* **What you will do**:
Of the lines below, report only those that contain "proline".

(Data provided)

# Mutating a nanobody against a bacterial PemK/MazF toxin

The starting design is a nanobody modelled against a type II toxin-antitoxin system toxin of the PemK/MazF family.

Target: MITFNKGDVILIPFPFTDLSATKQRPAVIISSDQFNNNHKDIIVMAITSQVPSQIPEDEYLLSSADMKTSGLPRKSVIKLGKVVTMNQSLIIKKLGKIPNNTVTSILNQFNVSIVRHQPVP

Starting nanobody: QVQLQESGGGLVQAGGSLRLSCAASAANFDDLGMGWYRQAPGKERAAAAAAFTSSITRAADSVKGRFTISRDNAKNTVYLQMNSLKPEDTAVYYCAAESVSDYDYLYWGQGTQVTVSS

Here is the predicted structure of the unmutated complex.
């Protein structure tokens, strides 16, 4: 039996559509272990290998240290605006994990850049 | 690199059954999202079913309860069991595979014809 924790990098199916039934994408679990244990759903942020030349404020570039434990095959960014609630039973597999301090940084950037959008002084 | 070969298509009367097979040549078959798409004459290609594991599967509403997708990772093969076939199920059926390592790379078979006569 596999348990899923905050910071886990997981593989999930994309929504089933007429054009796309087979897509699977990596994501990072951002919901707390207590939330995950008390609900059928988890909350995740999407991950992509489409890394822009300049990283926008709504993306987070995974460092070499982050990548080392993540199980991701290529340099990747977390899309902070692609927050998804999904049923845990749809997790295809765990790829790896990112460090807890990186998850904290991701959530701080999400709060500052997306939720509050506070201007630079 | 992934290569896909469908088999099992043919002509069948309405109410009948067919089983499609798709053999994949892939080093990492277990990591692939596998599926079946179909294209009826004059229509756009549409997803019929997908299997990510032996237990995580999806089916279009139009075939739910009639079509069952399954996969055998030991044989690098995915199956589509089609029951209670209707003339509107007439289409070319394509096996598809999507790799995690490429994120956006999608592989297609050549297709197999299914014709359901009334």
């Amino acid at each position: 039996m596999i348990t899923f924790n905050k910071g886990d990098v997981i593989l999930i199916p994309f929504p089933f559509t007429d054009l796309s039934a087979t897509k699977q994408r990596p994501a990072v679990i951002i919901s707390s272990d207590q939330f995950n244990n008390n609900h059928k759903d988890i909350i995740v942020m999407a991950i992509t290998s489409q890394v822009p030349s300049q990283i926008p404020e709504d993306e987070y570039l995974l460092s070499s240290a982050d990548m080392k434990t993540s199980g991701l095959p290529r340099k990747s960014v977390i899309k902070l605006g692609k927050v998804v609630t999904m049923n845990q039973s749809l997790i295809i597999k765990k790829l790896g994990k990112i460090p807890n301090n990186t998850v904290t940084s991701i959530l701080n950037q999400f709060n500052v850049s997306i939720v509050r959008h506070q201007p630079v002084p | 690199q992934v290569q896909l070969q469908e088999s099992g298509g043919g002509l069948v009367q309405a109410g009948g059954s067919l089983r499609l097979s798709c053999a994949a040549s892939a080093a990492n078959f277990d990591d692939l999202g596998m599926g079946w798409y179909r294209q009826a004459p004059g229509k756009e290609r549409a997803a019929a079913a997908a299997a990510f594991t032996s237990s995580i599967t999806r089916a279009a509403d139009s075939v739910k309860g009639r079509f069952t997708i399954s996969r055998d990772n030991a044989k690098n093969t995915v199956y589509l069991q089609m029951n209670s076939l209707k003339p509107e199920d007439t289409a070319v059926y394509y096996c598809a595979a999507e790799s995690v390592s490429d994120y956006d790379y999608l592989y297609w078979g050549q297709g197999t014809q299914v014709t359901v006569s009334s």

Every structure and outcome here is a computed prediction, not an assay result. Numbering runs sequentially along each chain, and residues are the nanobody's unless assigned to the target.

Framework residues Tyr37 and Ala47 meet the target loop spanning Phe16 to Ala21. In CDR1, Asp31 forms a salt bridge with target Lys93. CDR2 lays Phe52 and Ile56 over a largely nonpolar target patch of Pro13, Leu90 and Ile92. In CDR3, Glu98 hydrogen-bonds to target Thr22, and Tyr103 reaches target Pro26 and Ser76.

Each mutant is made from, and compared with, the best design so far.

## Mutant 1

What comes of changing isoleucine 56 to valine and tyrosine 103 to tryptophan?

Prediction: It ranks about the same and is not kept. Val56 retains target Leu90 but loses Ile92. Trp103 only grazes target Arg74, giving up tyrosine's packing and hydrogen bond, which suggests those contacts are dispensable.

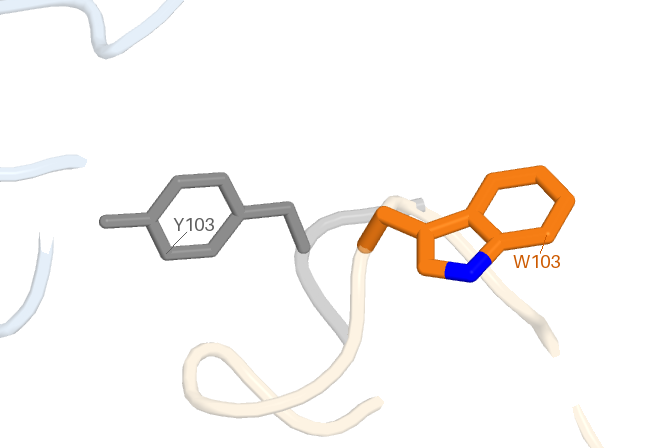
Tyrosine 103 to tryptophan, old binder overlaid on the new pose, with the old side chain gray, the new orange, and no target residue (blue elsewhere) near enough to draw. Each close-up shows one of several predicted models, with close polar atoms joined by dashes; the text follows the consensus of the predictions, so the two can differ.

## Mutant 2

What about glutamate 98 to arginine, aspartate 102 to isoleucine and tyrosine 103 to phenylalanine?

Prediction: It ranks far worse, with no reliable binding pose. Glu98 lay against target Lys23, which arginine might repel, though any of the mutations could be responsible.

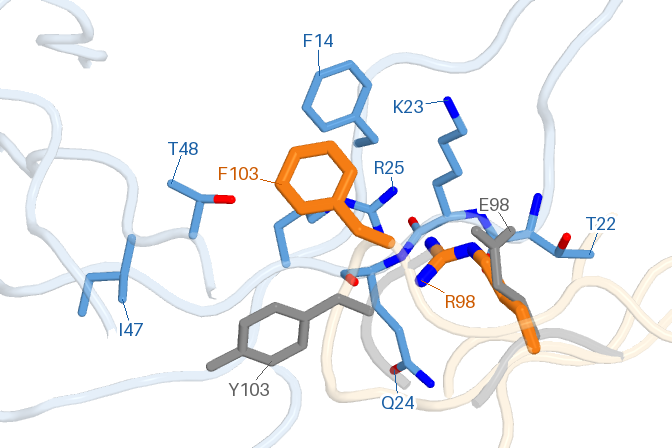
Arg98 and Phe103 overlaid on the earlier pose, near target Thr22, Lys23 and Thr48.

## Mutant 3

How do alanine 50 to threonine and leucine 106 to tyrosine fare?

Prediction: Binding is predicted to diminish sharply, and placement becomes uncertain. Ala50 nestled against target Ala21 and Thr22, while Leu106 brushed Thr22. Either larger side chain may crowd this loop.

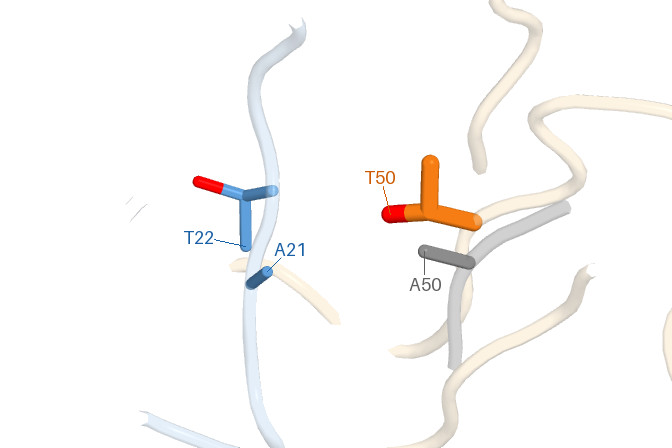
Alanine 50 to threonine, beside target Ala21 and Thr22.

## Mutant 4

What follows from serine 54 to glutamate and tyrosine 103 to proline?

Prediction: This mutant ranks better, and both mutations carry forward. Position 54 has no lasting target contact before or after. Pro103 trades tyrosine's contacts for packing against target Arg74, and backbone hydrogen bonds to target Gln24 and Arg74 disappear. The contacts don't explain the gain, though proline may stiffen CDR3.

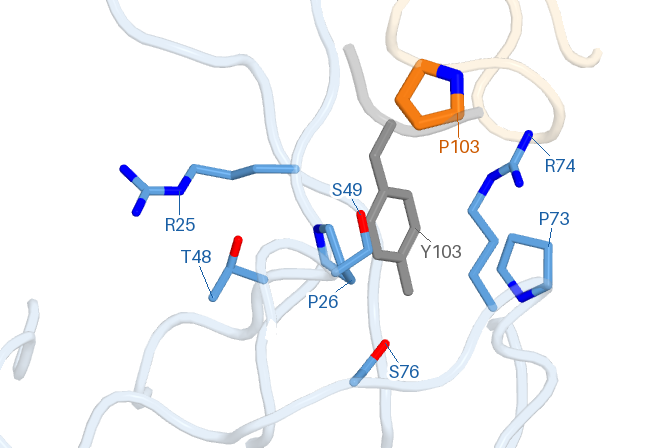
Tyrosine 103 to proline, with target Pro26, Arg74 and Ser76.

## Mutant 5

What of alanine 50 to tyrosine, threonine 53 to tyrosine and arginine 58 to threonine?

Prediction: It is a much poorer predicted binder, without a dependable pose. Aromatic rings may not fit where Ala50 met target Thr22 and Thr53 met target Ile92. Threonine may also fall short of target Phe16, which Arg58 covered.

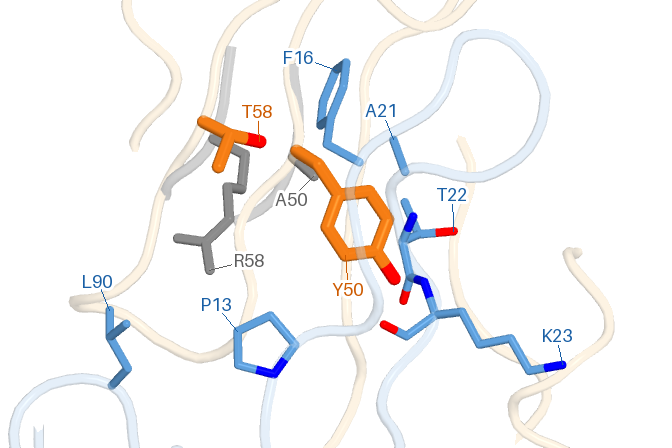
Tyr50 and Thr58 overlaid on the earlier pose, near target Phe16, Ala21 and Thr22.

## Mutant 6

(End Data provided)

* **Result of this task**:
What follows from serine 54 to glutamate and tyrosine 103 to proline?
Prediction: This mutant ranks better, and both mutations carry forward. Position 54 has no lasting target contact before or after. Pro103 trades tyrosine's contacts for packing against target Arg74, and backbone hydrogen bonds to target Gln24 and Arg74 disappear. The contacts don't explain the gain, though proline may stiffen CDR3.
Tyrosine 103 to proline, with target Pro26, Arg74 and Ser76.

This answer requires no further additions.